フィナステリドに代表される酵素の働きを阻害して薄毛の進行を抑える内服薬、ミノキシジルに代表される毛母細胞を刺激して発毛をうながす内服薬を組み合わせて処方するが、単に薬を処方するだけでなく、患者一人ひとりの治療計画にしたがって細かい調整が必要になってくる。
「お薬は30日分処方しますので、月に1度来院していただいて経過を確認します。当院では、半年をひとつのメドとしています。その時点で初診の写真と比較してあきらかに発毛の効果があるという点を最初のゴールとして治療を行うのです」
なるほど、半年か。
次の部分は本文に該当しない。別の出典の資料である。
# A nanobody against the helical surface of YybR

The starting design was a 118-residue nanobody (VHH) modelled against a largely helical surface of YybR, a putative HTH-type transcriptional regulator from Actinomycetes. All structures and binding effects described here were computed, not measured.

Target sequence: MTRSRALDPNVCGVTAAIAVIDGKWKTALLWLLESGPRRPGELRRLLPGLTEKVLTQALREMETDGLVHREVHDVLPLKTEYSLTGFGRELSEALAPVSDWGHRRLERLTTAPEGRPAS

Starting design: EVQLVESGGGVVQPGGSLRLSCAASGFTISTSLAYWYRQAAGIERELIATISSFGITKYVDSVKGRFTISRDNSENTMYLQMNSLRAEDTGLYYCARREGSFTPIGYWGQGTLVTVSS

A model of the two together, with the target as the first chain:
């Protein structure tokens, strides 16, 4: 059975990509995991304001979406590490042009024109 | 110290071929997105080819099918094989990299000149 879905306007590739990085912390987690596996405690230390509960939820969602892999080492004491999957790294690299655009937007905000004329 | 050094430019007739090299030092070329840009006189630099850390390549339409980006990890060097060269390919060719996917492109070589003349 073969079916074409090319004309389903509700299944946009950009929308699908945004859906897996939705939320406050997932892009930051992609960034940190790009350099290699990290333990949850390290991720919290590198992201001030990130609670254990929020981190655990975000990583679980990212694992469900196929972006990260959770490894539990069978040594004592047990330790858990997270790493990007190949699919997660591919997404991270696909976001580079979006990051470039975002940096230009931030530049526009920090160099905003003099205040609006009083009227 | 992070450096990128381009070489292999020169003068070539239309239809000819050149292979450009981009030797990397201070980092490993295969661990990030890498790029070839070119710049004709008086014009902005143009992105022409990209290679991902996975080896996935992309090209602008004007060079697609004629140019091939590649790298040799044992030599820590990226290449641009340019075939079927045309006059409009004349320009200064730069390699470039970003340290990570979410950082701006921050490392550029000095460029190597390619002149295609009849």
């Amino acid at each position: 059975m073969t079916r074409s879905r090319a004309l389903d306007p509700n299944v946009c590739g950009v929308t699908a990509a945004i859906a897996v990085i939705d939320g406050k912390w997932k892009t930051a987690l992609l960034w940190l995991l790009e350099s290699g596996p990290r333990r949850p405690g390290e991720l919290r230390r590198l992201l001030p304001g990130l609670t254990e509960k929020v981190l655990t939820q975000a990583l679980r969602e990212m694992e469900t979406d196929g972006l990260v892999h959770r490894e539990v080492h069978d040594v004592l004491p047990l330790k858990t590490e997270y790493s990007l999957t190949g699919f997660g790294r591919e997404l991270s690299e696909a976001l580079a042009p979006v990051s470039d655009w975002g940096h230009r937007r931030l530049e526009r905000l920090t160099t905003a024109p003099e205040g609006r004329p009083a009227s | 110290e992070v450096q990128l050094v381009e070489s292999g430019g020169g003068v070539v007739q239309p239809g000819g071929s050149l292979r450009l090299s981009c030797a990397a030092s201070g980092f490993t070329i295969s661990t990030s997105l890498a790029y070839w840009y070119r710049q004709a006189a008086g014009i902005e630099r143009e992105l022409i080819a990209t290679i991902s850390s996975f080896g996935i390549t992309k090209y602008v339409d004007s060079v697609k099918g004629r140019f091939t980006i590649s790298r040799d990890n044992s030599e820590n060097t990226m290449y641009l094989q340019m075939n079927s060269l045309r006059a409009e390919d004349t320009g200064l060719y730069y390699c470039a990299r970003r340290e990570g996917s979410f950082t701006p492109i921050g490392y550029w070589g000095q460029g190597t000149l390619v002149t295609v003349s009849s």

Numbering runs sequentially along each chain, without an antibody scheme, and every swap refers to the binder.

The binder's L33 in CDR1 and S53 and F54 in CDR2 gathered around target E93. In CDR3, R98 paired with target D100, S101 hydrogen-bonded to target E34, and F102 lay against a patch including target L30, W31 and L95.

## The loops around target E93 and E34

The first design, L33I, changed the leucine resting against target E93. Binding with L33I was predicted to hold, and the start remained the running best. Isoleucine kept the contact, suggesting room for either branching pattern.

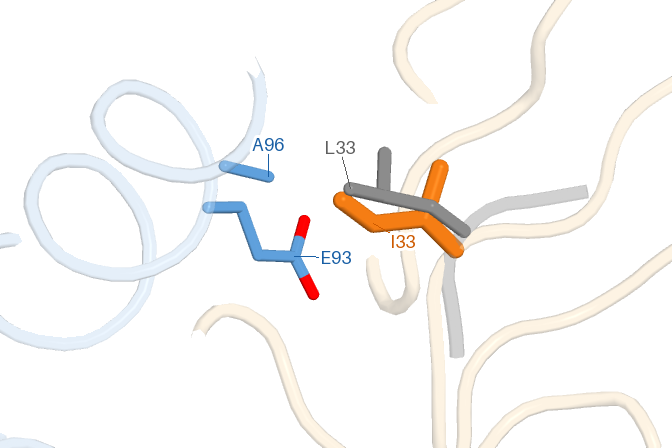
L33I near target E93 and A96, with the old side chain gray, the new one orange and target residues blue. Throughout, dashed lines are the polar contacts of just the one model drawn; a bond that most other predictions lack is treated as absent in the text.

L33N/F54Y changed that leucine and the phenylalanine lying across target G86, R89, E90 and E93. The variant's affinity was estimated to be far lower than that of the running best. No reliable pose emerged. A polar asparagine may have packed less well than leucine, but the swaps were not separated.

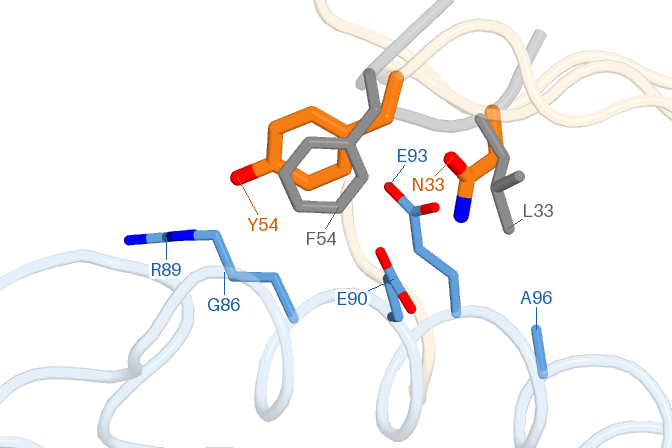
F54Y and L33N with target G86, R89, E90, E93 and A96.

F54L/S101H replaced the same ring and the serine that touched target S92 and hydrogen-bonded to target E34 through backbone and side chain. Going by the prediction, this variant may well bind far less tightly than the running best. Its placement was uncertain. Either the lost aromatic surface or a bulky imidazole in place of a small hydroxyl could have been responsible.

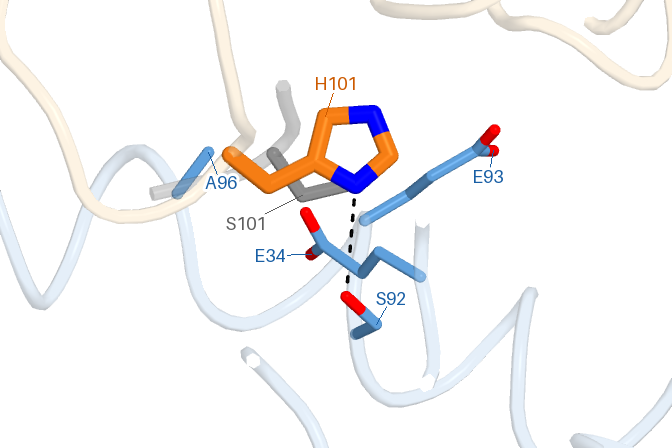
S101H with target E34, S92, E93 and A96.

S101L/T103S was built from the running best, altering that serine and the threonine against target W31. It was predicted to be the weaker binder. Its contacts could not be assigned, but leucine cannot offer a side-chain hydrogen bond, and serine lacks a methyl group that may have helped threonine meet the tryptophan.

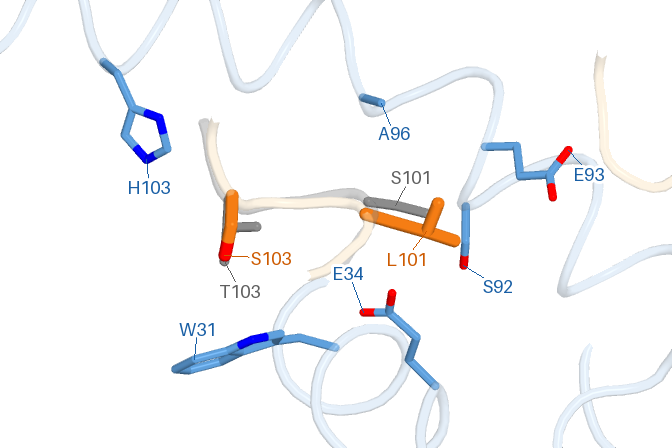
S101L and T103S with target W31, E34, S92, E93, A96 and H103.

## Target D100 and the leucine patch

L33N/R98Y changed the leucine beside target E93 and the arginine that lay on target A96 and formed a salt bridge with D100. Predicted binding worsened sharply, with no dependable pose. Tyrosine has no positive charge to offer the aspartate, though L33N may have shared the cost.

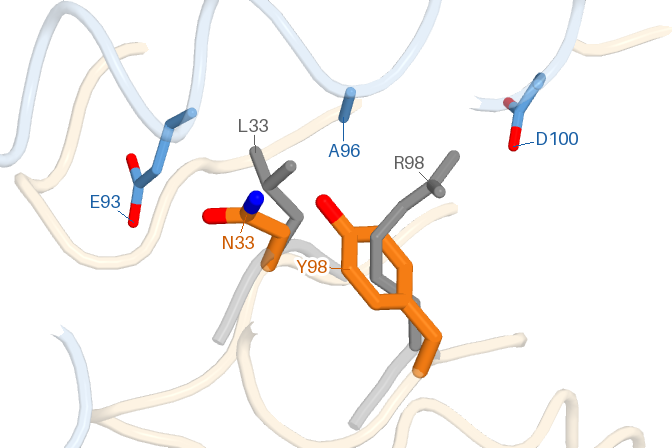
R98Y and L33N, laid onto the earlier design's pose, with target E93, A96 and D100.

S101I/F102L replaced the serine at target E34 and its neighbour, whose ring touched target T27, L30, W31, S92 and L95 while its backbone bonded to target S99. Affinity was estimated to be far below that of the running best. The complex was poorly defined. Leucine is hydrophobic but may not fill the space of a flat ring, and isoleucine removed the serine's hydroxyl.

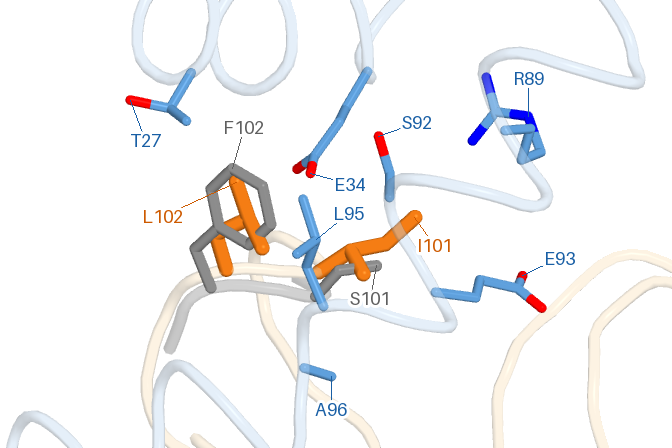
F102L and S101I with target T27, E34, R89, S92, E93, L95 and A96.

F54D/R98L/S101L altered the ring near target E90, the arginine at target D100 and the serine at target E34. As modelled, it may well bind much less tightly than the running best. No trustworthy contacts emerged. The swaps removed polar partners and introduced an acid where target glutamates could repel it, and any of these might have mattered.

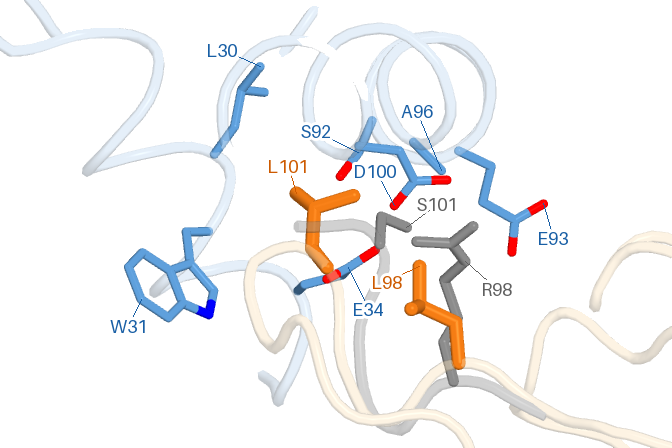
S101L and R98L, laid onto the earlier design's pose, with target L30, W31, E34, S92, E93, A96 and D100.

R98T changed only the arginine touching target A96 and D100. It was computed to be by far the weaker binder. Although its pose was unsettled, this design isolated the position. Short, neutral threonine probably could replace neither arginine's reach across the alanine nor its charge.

それで薄毛の悩みが少しでも解消するならラッキー、と薄井は思う。なにしろ20代半ばから、長い間悩んできたのだから……。
「これでカウンセリングは終了です。もし治療をお受けになりたいということであれば、このまま医師による診察に移ります。もう一度考えたいので、今日はこれでお帰りになるということであれば、費用は発生しません。カウンセリングは無料です」
「もちろん、治療を希望します」
薄井は即答した。
専門の医師が毛髪の状態を細かくチェック
いよいよ診察だ。診察室に入るとちょっと緊張するが、白衣姿の先生はにこやかな表情でむかえてくれる。
「薄井さん、もう少し詳しく症状についてお聞かせ頂きますね」
毛髪の現状やこれまでの変化についてさらに細かく説明する。
「最近の健康診断の結果はお持ちですか? もしお持ちでなければ、こちらで血液検査をしますね。治療薬の処方のためには既往症のあり・なしや健康状態を確認しなければならないんです」
なるほど、AGA治療も普通の医療行為なんだ。
「ちょっと失礼して、頭皮を拝見します」と先生。頭頂部の髪の毛をかき分け、頭皮の状態を確認する。
普段じっくり観察される部分ではないから、なんだか恥ずかしい。
「マイクロスコープで見てみましょう」
モニターに拡大された頭皮が映し出される。確かに髪の密度が減っていて、細く、短い毛髪が目立つ。
これがAGAの症状か。
最初に行われる「問診」、毛量や密度をはじめ頭皮の状態を確認する「視診」、髪の硬さなど視覚で得られない状態を確認する「触診」、これが基本の「三診」だそうだ。この3つの手法で症状を見きわめ、治療方針を決定する。
オンライン診療ではここまではできない。黒井が対面診療を強く推した理由がわかった気がした。
最後に、現在の状態を様々な角度から写真に撮影して診察は終了。
「1ヶ月分のお薬をお渡しいたしますので一日1回きちんと薬を服用して、髪の毛の状態や変化をよく見ておいてくださいね」
お医者さんからのアドバイスを胸に、薄井は薬を受け取って帰路についた。